Of the American League’s three wild card spots, only the top seed hosts home games in the postseason’s first round.

“We still have a chance to host a wild card game, and we want to give ourselves every opportunity to do that,” Servais said. “I think it’s a huge advantage to play (wild card) games at home. Anybody that says it’s not… you’re crazy.

“If you were here (Friday) night, you’d see the advantage that could be in this ballpark for us.”

Tampa Bay (86-73) clinched a postseason berth Friday but lost consecutive games over the weekend, now settled in the third wild card spot. That pushed the Mariners into the second wild card (and fifth overall seed) on their own.

With only four games against Detroit remaining in the regular season, the Mariners need at least three wins to remain in contention for the first wild card. Toronto could clinch the top allocation with a pair of wins over Baltimore this week.

Seattle would host Toronto in the first round, assuming they rally for the top allocation. If Seattle finishes with the second spot — where they are now — they would travel to Toronto.

A collapse into the third spot would send the Mariners to Cleveland for a three-game wild card series with the Guardians from Oct. 7-9.

“We’re trying to fight our way to host a playoff game here, but we need some help along the way,” Servais said. “We’re almost to the point where we need to win out.

“We certainly do now.”


Few players experience Brian O’Keefe’s call-up story. His Friday night ended with champagne showers and Seattle’s first postseason berth since 2001.

The script could have been written in Hollywood.

Seattle’s newest face, the 29-year-old catcher from Triple-A Tacoma, received the life-changing phone call from senior director of baseball operations Andy McKay on Thursday, after the Mariners placed catcher Curt Casali on the paternity list.

“There’s a lot of players that play in this league for six, eight, ten years, and never get the chance (to play in the postseason). And then there’s Brian O’Keefe, who shows up one day, and they’re here,” Servais said Friday, sarcastically. “Timing is everything.”

O’Keefe replied with a simple “thank you,” unable to find more words.

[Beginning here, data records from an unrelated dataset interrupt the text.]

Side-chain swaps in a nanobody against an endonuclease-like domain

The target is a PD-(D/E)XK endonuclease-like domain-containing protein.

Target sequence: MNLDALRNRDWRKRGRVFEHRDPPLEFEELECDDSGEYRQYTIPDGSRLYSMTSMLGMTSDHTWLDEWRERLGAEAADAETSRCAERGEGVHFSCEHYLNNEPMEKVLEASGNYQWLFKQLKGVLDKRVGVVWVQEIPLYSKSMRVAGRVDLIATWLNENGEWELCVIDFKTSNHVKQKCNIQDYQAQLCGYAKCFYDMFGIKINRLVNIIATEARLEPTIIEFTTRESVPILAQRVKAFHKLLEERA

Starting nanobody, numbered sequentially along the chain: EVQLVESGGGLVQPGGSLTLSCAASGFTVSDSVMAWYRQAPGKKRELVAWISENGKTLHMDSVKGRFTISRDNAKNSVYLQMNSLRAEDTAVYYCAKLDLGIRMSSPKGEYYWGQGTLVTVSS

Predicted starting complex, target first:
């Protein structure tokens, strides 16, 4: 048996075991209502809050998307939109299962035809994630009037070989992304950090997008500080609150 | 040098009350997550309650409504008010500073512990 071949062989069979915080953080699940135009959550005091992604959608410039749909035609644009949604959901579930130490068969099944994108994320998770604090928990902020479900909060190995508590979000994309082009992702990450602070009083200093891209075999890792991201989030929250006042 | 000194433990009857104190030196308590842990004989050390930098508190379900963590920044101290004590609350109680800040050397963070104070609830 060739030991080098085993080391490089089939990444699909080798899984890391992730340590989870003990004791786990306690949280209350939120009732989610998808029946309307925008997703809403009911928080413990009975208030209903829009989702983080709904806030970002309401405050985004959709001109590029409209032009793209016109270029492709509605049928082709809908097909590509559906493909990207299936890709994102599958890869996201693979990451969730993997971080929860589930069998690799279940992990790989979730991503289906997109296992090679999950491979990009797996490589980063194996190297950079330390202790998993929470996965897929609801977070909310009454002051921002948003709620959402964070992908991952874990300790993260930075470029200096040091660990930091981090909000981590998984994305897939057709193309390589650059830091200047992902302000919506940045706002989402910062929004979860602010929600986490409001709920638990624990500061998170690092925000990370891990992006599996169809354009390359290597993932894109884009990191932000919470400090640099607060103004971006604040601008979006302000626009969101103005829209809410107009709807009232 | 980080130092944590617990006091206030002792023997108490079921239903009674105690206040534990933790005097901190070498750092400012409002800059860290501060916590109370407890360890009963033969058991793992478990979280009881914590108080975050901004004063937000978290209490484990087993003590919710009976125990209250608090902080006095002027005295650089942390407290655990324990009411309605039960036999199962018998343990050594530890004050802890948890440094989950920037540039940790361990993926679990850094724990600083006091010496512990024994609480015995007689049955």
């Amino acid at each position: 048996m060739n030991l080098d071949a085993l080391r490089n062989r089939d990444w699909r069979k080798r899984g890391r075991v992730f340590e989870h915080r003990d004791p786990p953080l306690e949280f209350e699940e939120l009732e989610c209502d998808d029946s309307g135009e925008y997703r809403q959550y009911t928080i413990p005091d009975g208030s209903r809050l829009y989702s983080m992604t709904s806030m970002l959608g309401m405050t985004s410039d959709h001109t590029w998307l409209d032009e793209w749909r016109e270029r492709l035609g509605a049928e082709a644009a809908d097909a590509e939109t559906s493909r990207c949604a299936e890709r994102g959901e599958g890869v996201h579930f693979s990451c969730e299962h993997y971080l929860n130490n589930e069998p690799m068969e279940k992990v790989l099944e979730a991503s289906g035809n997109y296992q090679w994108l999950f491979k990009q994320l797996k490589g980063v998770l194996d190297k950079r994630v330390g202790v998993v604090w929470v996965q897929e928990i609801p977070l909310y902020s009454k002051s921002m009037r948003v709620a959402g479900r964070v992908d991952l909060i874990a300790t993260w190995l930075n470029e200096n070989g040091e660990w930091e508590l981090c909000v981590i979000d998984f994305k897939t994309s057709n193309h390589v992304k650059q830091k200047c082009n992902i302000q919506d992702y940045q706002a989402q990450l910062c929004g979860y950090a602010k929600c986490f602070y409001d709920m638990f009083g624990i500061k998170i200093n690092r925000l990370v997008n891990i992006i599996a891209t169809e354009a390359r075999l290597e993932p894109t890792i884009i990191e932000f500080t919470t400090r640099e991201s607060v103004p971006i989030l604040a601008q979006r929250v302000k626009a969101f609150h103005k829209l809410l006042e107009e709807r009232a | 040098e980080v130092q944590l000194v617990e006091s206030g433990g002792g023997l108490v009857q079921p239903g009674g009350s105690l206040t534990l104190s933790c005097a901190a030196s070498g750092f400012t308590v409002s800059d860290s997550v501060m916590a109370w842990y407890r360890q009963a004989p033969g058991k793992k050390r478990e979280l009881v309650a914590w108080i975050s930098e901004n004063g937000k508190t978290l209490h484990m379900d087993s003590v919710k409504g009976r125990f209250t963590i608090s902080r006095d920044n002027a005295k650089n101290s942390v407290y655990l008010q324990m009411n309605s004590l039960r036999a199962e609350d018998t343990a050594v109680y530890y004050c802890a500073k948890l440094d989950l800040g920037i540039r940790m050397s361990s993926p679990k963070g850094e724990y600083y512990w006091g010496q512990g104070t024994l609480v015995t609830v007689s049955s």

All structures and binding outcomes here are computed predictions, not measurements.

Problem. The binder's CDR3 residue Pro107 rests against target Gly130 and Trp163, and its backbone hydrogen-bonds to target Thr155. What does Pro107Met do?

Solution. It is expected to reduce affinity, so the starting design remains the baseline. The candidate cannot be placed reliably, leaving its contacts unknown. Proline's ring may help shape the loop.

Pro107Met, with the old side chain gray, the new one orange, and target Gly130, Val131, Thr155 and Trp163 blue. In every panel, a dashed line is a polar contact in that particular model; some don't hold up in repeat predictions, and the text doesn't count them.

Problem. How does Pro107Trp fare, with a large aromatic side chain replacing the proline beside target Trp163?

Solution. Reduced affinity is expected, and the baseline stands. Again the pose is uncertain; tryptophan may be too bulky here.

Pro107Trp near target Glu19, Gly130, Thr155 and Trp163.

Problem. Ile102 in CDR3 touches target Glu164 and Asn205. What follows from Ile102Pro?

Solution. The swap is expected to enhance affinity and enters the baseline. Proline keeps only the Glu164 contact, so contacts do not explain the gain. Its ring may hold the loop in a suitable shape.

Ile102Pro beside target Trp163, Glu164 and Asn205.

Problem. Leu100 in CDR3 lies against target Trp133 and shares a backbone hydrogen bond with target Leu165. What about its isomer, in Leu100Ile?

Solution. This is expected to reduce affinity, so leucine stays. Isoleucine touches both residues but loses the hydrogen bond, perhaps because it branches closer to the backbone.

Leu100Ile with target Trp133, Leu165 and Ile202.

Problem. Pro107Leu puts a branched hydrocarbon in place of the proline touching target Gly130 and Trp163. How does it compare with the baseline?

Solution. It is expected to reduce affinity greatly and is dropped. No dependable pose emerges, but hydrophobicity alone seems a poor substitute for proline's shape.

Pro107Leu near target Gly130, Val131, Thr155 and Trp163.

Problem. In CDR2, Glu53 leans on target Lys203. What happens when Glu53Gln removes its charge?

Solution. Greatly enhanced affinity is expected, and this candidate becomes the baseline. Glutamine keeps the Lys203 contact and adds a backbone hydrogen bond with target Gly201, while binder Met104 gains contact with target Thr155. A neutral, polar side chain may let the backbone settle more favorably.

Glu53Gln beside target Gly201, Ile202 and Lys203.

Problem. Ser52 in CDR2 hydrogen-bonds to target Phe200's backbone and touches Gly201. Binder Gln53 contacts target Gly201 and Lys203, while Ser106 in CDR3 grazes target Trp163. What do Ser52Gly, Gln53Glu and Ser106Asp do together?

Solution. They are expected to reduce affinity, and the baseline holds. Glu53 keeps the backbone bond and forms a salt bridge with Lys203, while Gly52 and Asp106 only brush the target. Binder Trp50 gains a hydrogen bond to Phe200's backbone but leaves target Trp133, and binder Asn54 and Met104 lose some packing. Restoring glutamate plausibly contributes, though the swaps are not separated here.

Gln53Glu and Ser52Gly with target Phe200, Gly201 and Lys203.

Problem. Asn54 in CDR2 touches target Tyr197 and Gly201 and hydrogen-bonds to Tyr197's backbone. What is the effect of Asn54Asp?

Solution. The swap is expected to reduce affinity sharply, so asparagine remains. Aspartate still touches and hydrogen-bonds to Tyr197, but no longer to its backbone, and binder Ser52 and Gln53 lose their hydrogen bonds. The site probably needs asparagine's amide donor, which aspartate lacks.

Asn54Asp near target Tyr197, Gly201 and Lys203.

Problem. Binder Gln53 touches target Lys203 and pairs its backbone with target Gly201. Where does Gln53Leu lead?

He called his parents, and then his fiancee, crying.

And that was only the beginning. Cal Raleigh launched Friday night’s pinch-hit, walk-off homer to end Seattle’s playoff drought, and by Saturday, O’Keefe was set to make his first major league plate appearance in Seattle’s lineup.

“I don’t think you could script a better first two days in the big leagues,” he told reporters Saturday.

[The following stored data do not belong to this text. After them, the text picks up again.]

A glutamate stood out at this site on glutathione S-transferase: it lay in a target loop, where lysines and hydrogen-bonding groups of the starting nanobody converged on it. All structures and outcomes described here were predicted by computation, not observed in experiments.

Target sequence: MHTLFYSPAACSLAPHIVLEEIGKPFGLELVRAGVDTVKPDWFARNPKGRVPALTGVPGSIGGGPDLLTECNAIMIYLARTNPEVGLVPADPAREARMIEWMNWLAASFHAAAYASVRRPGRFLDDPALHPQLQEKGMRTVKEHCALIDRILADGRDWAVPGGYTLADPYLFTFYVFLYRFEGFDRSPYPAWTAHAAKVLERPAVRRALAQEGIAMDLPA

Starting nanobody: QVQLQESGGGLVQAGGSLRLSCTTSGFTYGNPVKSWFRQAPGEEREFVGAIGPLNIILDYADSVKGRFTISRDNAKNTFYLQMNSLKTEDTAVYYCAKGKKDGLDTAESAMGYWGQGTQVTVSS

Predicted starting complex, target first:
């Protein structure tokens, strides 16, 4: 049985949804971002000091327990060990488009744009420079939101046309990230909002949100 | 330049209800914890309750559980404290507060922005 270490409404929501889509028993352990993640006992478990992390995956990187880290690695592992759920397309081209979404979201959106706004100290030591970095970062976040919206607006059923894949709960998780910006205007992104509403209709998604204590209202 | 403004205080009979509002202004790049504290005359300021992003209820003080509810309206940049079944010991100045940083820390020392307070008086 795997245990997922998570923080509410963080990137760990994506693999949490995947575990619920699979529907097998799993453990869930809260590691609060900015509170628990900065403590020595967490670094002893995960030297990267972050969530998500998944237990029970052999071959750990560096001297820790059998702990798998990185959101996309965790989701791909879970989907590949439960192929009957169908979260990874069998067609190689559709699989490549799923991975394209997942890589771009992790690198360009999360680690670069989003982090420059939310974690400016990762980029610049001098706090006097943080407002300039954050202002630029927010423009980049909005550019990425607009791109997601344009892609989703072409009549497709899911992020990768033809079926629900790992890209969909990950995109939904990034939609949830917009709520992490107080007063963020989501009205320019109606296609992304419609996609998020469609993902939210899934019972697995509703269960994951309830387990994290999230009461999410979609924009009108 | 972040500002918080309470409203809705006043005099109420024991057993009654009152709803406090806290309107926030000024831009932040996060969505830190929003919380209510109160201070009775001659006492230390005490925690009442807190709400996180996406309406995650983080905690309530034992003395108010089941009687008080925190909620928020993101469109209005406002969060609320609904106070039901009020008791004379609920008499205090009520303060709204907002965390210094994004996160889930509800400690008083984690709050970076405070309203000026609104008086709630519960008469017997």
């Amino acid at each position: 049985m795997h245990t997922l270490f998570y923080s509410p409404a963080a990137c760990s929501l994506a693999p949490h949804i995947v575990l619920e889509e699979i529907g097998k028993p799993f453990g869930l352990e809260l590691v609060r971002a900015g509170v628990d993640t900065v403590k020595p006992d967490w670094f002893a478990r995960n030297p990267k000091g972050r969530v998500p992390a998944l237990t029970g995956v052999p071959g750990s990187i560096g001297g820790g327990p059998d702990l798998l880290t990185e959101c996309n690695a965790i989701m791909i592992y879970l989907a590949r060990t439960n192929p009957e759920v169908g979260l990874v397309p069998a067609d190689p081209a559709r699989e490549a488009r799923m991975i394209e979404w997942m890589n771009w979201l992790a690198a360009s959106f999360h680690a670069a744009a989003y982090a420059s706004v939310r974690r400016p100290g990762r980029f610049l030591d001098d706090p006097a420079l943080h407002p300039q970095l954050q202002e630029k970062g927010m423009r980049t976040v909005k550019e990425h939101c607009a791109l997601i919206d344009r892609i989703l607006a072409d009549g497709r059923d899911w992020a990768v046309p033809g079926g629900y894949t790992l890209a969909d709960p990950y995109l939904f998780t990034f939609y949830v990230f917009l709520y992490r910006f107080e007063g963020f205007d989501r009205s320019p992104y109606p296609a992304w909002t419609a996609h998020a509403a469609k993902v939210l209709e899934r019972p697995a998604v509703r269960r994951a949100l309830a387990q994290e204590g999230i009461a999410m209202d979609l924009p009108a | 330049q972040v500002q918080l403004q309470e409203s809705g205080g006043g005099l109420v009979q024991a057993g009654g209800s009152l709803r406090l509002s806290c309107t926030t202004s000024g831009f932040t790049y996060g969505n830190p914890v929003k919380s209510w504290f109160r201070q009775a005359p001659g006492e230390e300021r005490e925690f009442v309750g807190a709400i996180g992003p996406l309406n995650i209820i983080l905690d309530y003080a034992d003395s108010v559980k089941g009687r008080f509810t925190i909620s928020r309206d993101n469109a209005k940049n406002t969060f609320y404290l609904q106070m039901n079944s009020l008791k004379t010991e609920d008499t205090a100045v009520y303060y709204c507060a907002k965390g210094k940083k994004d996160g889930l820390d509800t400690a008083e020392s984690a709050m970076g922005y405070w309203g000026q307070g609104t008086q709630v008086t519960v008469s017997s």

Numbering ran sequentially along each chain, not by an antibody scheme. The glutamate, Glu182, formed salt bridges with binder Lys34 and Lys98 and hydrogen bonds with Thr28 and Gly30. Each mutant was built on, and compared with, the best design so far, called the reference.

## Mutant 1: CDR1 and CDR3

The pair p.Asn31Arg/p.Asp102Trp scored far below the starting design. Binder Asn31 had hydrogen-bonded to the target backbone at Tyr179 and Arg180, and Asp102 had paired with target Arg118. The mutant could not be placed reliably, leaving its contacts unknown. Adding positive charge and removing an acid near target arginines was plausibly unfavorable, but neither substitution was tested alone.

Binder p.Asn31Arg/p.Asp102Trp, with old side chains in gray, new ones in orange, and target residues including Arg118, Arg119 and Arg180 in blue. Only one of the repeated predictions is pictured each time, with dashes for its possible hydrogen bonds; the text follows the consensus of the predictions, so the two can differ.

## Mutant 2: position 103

O’Keefe struck out looking in Saturday’s first at-bat, offered a healthy dosage of sliders by Oakland pitcher JP Sears.

But he remained stubborn, still hunting fastballs in his second try. On the first pitch of the fifth inning, he caught a changeup in front that landed in left field for leadoff single. It marked his first career major league hit in Saturday’s 5-1 win over Oakland, and a postgame beer shower ensued — customary for any player celebrating such a feat.

“I waited a long time for this, and to do this in front of my family was extremely special,” O’Keefe said Saturday. “To do it on a team that hasn’t made the postseason in 21 years… to be there for that night when we clinched, and today, the fans, the atmosphere, just absolutely incredible.”


Seattle hosts Detroit in a four-game series beginning Monday. The set features a single-ticket Tuesday doubleheader, starting at 3:40 p.m.

“We do get one extra pitcher for the doubleheader, and we will take advantage of that. That guy will pitch, I can guarantee you that,” Servais said.

After Thursday’s off-day, the postseason begins.

Game one of Seattle’s three-game wild card series – the location is to be determined – is Oct. 7. Game two is scheduled for Saturday, and a decisive rubber match would be Sunday, if necessary.

The higher seed hosts all three games.